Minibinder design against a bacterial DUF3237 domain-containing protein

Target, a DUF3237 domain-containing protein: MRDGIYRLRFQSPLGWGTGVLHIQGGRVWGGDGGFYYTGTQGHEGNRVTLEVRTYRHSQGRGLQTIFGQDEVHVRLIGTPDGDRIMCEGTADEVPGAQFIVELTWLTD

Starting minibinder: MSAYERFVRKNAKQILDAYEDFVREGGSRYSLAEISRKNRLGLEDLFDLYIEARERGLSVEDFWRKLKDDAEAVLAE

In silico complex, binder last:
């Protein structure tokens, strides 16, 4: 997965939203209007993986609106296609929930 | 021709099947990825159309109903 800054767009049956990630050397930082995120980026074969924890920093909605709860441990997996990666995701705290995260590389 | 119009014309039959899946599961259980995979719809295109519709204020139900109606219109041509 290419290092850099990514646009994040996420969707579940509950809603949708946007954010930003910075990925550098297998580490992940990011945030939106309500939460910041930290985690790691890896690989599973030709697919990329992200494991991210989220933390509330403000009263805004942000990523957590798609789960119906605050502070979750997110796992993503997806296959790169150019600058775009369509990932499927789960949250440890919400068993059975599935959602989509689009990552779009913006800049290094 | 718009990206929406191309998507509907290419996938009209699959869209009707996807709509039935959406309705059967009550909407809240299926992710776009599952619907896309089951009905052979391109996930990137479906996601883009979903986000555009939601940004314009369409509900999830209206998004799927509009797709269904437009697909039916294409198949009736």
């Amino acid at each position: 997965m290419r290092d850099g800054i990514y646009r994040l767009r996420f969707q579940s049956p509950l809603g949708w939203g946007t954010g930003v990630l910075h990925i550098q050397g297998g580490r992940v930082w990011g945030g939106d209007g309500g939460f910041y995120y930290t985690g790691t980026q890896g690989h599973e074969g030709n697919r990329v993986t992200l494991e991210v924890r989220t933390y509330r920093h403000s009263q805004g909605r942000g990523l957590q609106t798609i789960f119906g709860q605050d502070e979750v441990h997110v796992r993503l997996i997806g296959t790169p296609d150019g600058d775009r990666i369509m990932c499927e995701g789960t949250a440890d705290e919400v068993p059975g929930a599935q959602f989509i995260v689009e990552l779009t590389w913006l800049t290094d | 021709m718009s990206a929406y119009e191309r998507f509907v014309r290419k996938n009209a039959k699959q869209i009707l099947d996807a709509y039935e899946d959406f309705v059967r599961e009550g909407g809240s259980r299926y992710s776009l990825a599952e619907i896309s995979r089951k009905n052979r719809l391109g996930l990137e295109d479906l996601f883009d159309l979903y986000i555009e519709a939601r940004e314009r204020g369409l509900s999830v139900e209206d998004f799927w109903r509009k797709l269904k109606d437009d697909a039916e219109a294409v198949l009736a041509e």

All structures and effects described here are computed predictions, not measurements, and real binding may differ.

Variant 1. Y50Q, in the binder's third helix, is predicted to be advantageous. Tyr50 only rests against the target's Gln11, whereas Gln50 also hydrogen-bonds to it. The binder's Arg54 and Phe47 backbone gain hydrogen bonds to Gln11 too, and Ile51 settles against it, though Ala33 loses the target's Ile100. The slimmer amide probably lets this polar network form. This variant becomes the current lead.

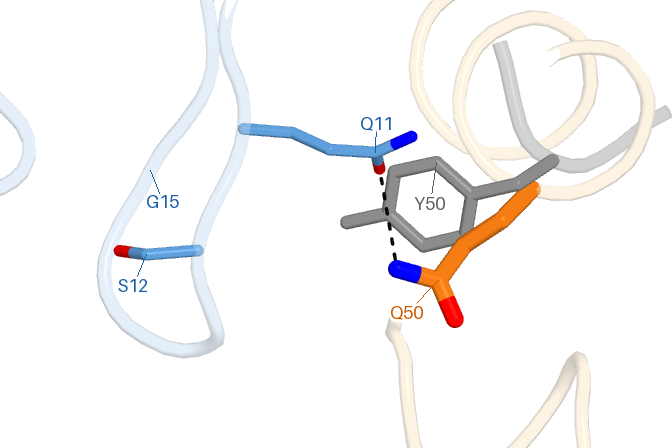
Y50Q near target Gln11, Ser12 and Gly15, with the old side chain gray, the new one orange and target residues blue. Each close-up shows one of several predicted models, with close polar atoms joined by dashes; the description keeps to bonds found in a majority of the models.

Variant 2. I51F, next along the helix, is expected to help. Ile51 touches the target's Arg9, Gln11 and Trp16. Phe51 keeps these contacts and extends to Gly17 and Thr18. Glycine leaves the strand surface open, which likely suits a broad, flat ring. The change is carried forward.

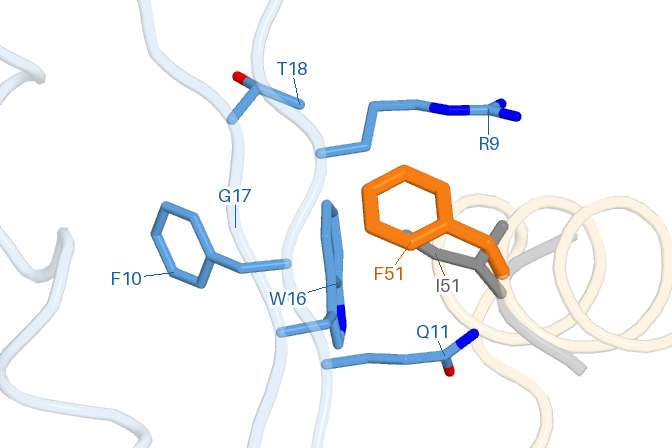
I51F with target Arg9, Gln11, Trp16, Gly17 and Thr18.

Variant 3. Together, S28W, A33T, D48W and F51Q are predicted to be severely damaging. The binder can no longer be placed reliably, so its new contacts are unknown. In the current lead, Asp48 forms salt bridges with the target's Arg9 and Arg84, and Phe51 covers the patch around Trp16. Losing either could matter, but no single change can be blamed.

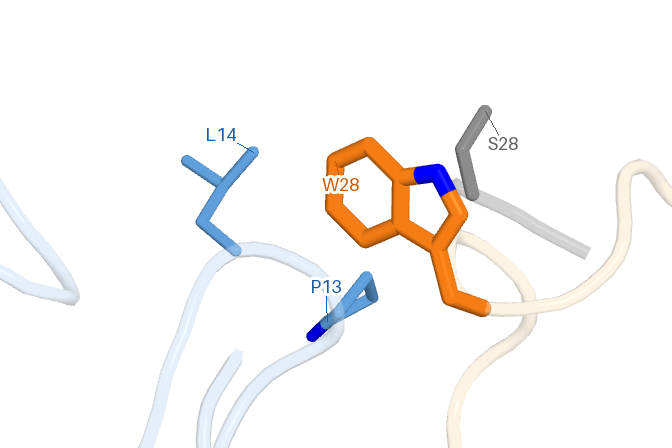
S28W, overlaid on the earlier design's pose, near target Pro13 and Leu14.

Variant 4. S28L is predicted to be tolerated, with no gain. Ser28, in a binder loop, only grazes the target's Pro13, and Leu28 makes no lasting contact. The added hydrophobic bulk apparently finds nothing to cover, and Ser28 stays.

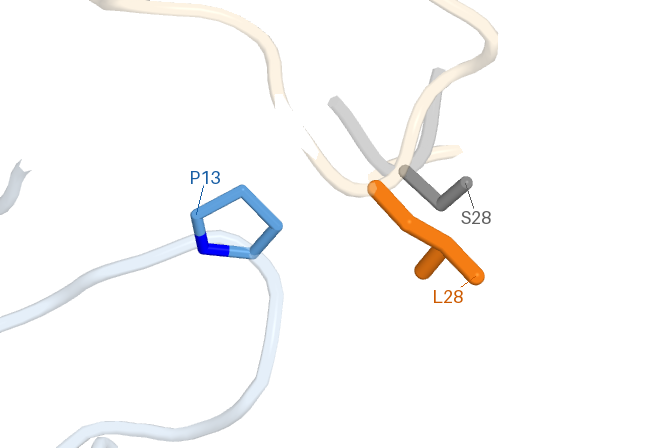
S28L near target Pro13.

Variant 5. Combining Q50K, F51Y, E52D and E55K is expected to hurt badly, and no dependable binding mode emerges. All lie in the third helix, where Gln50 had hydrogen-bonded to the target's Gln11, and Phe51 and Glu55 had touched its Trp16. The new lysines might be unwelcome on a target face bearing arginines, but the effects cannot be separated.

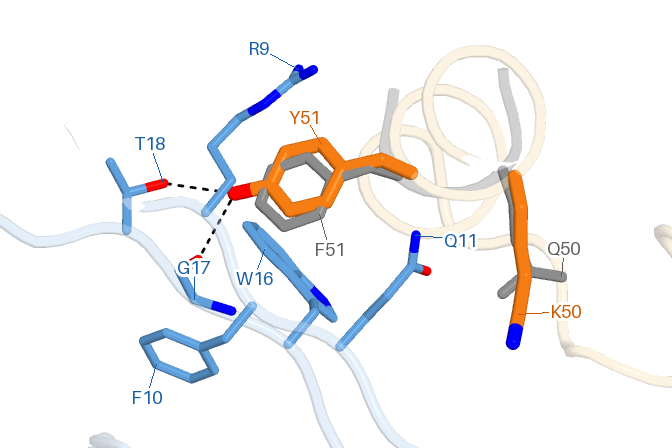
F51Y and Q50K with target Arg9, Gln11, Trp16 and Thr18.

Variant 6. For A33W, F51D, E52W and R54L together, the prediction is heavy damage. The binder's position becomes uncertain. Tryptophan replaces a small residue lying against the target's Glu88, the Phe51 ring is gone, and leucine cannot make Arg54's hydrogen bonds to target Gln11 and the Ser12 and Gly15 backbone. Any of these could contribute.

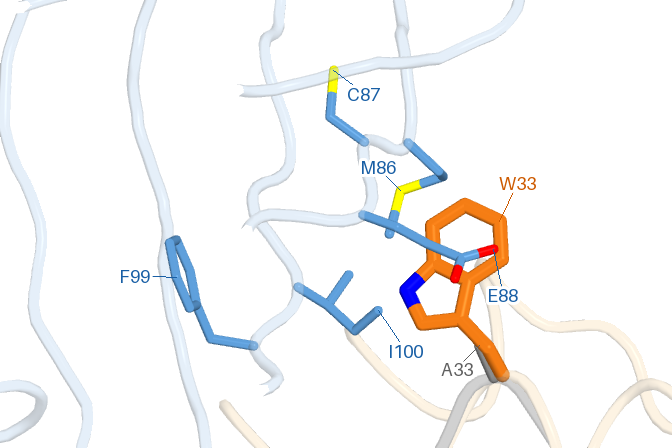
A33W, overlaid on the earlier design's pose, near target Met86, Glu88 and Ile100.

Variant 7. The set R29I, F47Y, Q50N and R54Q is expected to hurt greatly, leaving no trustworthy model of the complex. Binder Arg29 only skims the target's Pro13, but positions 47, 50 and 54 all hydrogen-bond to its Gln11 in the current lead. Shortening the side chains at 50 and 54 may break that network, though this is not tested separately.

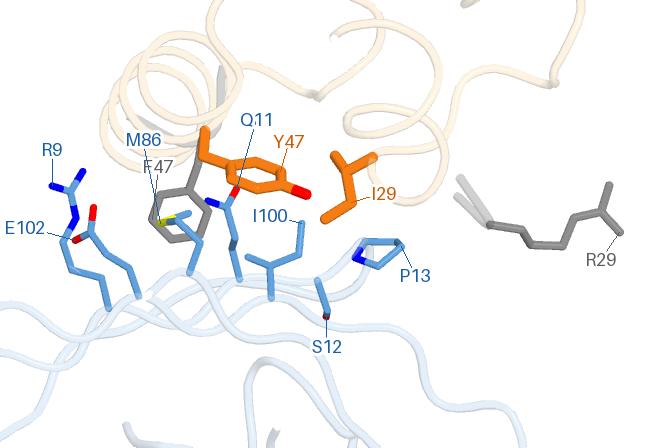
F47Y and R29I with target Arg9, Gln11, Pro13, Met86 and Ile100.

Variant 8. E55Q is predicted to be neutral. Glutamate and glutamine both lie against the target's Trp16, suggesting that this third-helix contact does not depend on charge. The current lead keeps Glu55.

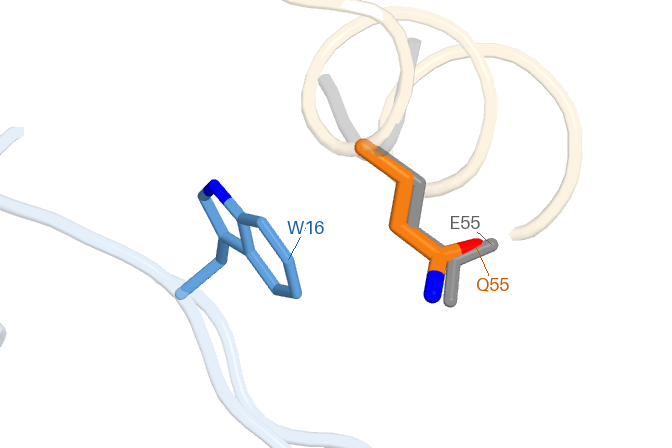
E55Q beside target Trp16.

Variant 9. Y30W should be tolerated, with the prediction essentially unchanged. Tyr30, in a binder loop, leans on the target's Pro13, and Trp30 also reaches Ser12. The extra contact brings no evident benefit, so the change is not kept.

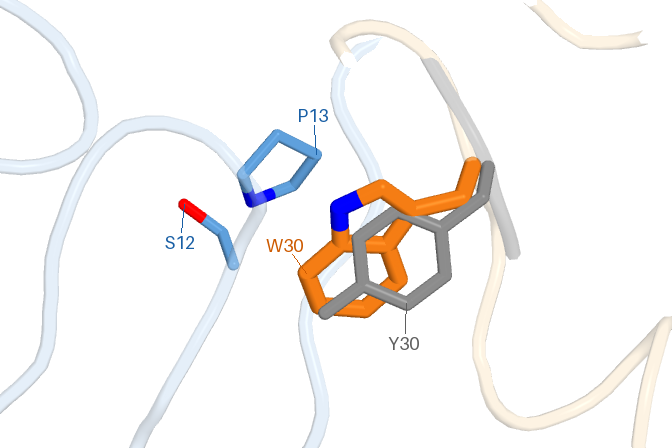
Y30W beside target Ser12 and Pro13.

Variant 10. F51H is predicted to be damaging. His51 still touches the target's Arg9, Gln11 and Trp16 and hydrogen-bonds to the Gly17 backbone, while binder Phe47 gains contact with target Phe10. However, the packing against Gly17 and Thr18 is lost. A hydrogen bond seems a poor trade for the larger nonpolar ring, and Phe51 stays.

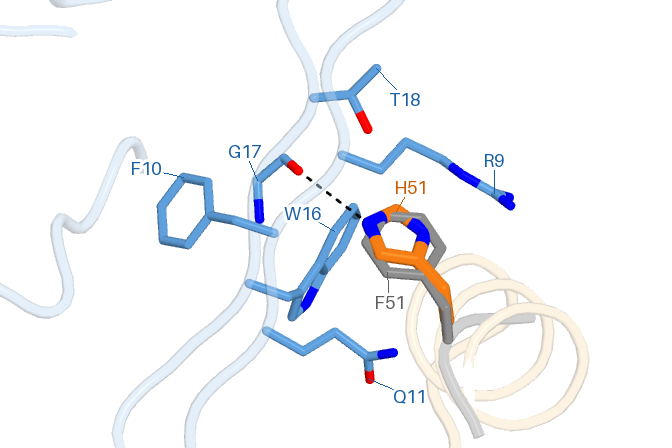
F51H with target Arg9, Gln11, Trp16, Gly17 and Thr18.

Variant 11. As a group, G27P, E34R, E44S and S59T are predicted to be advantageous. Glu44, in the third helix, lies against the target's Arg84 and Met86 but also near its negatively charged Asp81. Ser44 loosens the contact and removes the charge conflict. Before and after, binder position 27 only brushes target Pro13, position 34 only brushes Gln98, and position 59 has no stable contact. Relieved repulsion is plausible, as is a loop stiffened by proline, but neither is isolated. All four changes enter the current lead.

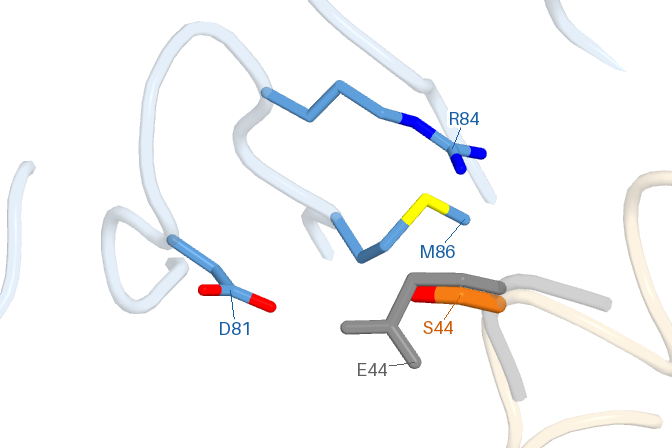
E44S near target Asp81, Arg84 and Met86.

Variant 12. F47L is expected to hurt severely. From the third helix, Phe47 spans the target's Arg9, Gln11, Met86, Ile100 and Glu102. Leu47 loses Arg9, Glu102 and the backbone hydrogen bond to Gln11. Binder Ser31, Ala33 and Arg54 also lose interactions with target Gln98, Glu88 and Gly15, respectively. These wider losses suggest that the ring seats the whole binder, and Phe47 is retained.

----------

**To do**
Copy each line above precisely, dropping the pictures.

**Exercise solution**
Minibinder design against a bacterial DUF3237 domain-containing protein

Target, a DUF3237 domain-containing protein: MRDGIYRLRFQSPLGWGTGVLHIQGGRVWGGDGGFYYTGTQGHEGNRVTLEVRTYRHSQGRGLQTIFGQDEVHVRLIGTPDGDRIMCEGTADEVPGAQFIVELTWLTD

Starting minibinder: MSAYERFVRKNAKQILDAYEDFVREGGSRYSLAEISRKNRLGLEDLFDLYIEARERGLSVEDFWRKLKDDAEAVLAE

In silico complex, binder last:
């Protein structure tokens, strides 16, 4: 997965939203209007993986609106296609929930 | 021709099947990825159309109903 800054767009049956990630050397930082995120980026074969924890920093909605709860441990997996990666995701705290995260590389 | 119009014309039959899946599961259980995979719809295109519709204020139900109606219109041509 290419290092850099990514646009994040996420969707579940509950809603949708946007954010930003910075990925550098297998580490992940990011945030939106309500939460910041930290985690790691890896690989599973030709697919990329992200494991991210989220933390509330403000009263805004942000990523957590798609789960119906605050502070979750997110796992993503997806296959790169150019600058775009369509990932499927789960949250440890919400068993059975599935959602989509689009990552779009913006800049290094 | 718009990206929406191309998507509907290419996938009209699959869209009707996807709509039935959406309705059967009550909407809240299926992710776009599952619907896309089951009905052979391109996930990137479906996601883009979903986000555009939601940004314009369409509900999830209206998004799927509009797709269904437009697909039916294409198949009736």
């Amino acid at each position: 997965m290419r290092d850099g800054i990514y646009r994040l767009r996420f969707q579940s049956p509950l809603g949708w939203g946007t954010g930003v990630l910075h990925i550098q050397g297998g580490r992940v930082w990011g945030g939106d209007g309500g939460f910041y995120y930290t985690g790691t980026q890896g690989h599973e074969g030709n697919r990329v993986t992200l494991e991210v924890r989220t933390y509330r920093h403000s009263q805004g909605r942000g990523l957590q609106t798609i789960f119906g709860q605050d502070e979750v441990h997110v796992r993503l997996i997806g296959t790169p296609d150019g600058d775009r990666i369509m990932c499927e995701g789960t949250a440890d705290e919400v068993p059975g929930a599935q959602f989509i995260v689009e990552l779009t590389w913006l800049t290094d | 021709m718009s990206a929406y119009e191309r998507f509907v014309r290419k996938n009209a039959k699959q869209i009707l099947d996807a709509y039935e899946d959406f309705v059967r599961e009550g909407g809240s259980r299926y992710s776009l990825a599952e619907i896309s995979r089951k009905n052979r719809l391109g996930l990137e295109d479906l996601f883009d159309l979903y986000i555009e519709a939601r940004e314009r204020g369409l509900s999830v139900e209206d998004f799927w109903r509009k797709l269904k109606d437009d697909a039916e219109a294409v198949l009736a041509e």

All structures and effects described here are computed predictions, not measurements, and real binding may differ.

Variant 1. Y50Q, in the binder's third helix, is predicted to be advantageous. Tyr50 only rests against the target's Gln11, whereas Gln50 also hydrogen-bonds to it. The binder's Arg54 and Phe47 backbone gain hydrogen bonds to Gln11 too, and Ile51 settles against it, though Ala33 loses the target's Ile100. The slimmer amide probably lets this polar network form. This variant becomes the current lead.

Y50Q near target Gln11, Ser12 and Gly15, with the old side chain gray, the new one orange and target residues blue. Each close-up shows one of several predicted models, with close polar atoms joined by dashes; the description keeps to bonds found in a majority of the models.

Variant 2. I51F, next along the helix, is expected to help. Ile51 touches the target's Arg9, Gln11 and Trp16. Phe51 keeps these contacts and extends to Gly17 and Thr18. Glycine leaves the strand surface open, which likely suits a broad, flat ring. The change is carried forward.

I51F with target Arg9, Gln11, Trp16, Gly17 and Thr18.

Variant 3. Together, S28W, A33T, D48W and F51Q are predicted to be severely damaging. The binder can no longer be placed reliably, so its new contacts are unknown. In the current lead, Asp48 forms salt bridges with the target's Arg9 and Arg84, and Phe51 covers the patch around Trp16. Losing either could matter, but no single change can be blamed.

S28W, overlaid on the earlier design's pose, near target Pro13 and Leu14.

Variant 4. S28L is predicted to be tolerated, with no gain. Ser28, in a binder loop, only grazes the target's Pro13, and Leu28 makes no lasting contact. The added hydrophobic bulk apparently finds nothing to cover, and Ser28 stays.

S28L near target Pro13.

Variant 5. Combining Q50K, F51Y, E52D and E55K is expected to hurt badly, and no dependable binding mode emerges. All lie in the third helix, where Gln50 had hydrogen-bonded to the target's Gln11, and Phe51 and Glu55 had touched its Trp16. The new lysines might be unwelcome on a target face bearing arginines, but the effects cannot be separated.

F51Y and Q50K with target Arg9, Gln11, Trp16 and Thr18.

Variant 6. For A33W, F51D, E52W and R54L together, the prediction is heavy damage. The binder's position becomes uncertain. Tryptophan replaces a small residue lying against the target's Glu88, the Phe51 ring is gone, and leucine cannot make Arg54's hydrogen bonds to target Gln11 and the Ser12 and Gly15 backbone. Any of these could contribute.

A33W, overlaid on the earlier design's pose, near target Met86, Glu88 and Ile100.

Variant 7. The set R29I, F47Y, Q50N and R54Q is expected to hurt greatly, leaving no trustworthy model of the complex. Binder Arg29 only skims the target's Pro13, but positions 47, 50 and 54 all hydrogen-bond to its Gln11 in the current lead. Shortening the side chains at 50 and 54 may break that network, though this is not tested separately.

F47Y and R29I with target Arg9, Gln11, Pro13, Met86 and Ile100.

Variant 8. E55Q is predicted to be neutral. Glutamate and glutamine both lie against the target's Trp16, suggesting that this third-helix contact does not depend on charge. The current lead keeps Glu55.

E55Q beside target Trp16.

Variant 9. Y30W should be tolerated, with the prediction essentially unchanged. Tyr30, in a binder loop, leans on the target's Pro13, and Trp30 also reaches Ser12. The extra contact brings no evident benefit, so the change is not kept.

Y30W beside target Ser12 and Pro13.

Variant 10. F51H is predicted to be damaging. His51 still touches the target's Arg9, Gln11 and Trp16 and hydrogen-bonds to the Gly17 backbone, while binder Phe47 gains contact with target Phe10. However, the packing against Gly17 and Thr18 is lost. A hydrogen bond seems a poor trade for the larger nonpolar ring, and Phe51 stays.

F51H with target Arg9, Gln11, Trp16, Gly17 and Thr18.

Variant 11. As a group, G27P, E34R, E44S and S59T are predicted to be advantageous. Glu44, in the third helix, lies against the target's Arg84 and Met86 but also near its negatively charged Asp81. Ser44 loosens the contact and removes the charge conflict. Before and after, binder position 27 only brushes target Pro13, position 34 only brushes Gln98, and position 59 has no stable contact. Relieved repulsion is plausible, as is a loop stiffened by proline, but neither is isolated. All four changes enter the current lead.

E44S near target Asp81, Arg84 and Met86.

Variant 12. F47L is expected to hurt severely. From the third helix, Phe47 spans the target's Arg9, Gln11, Met86, Ile100 and Glu102. Leu47 loses Arg9, Glu102 and the backbone hydrogen bond to Gln11. Binder Ser31, Ala33 and Arg54 also lose interactions with target Gln98, Glu88 and Gly15, respectively. These wider losses suggest that the ring seats the whole binder, and Phe47 is retained.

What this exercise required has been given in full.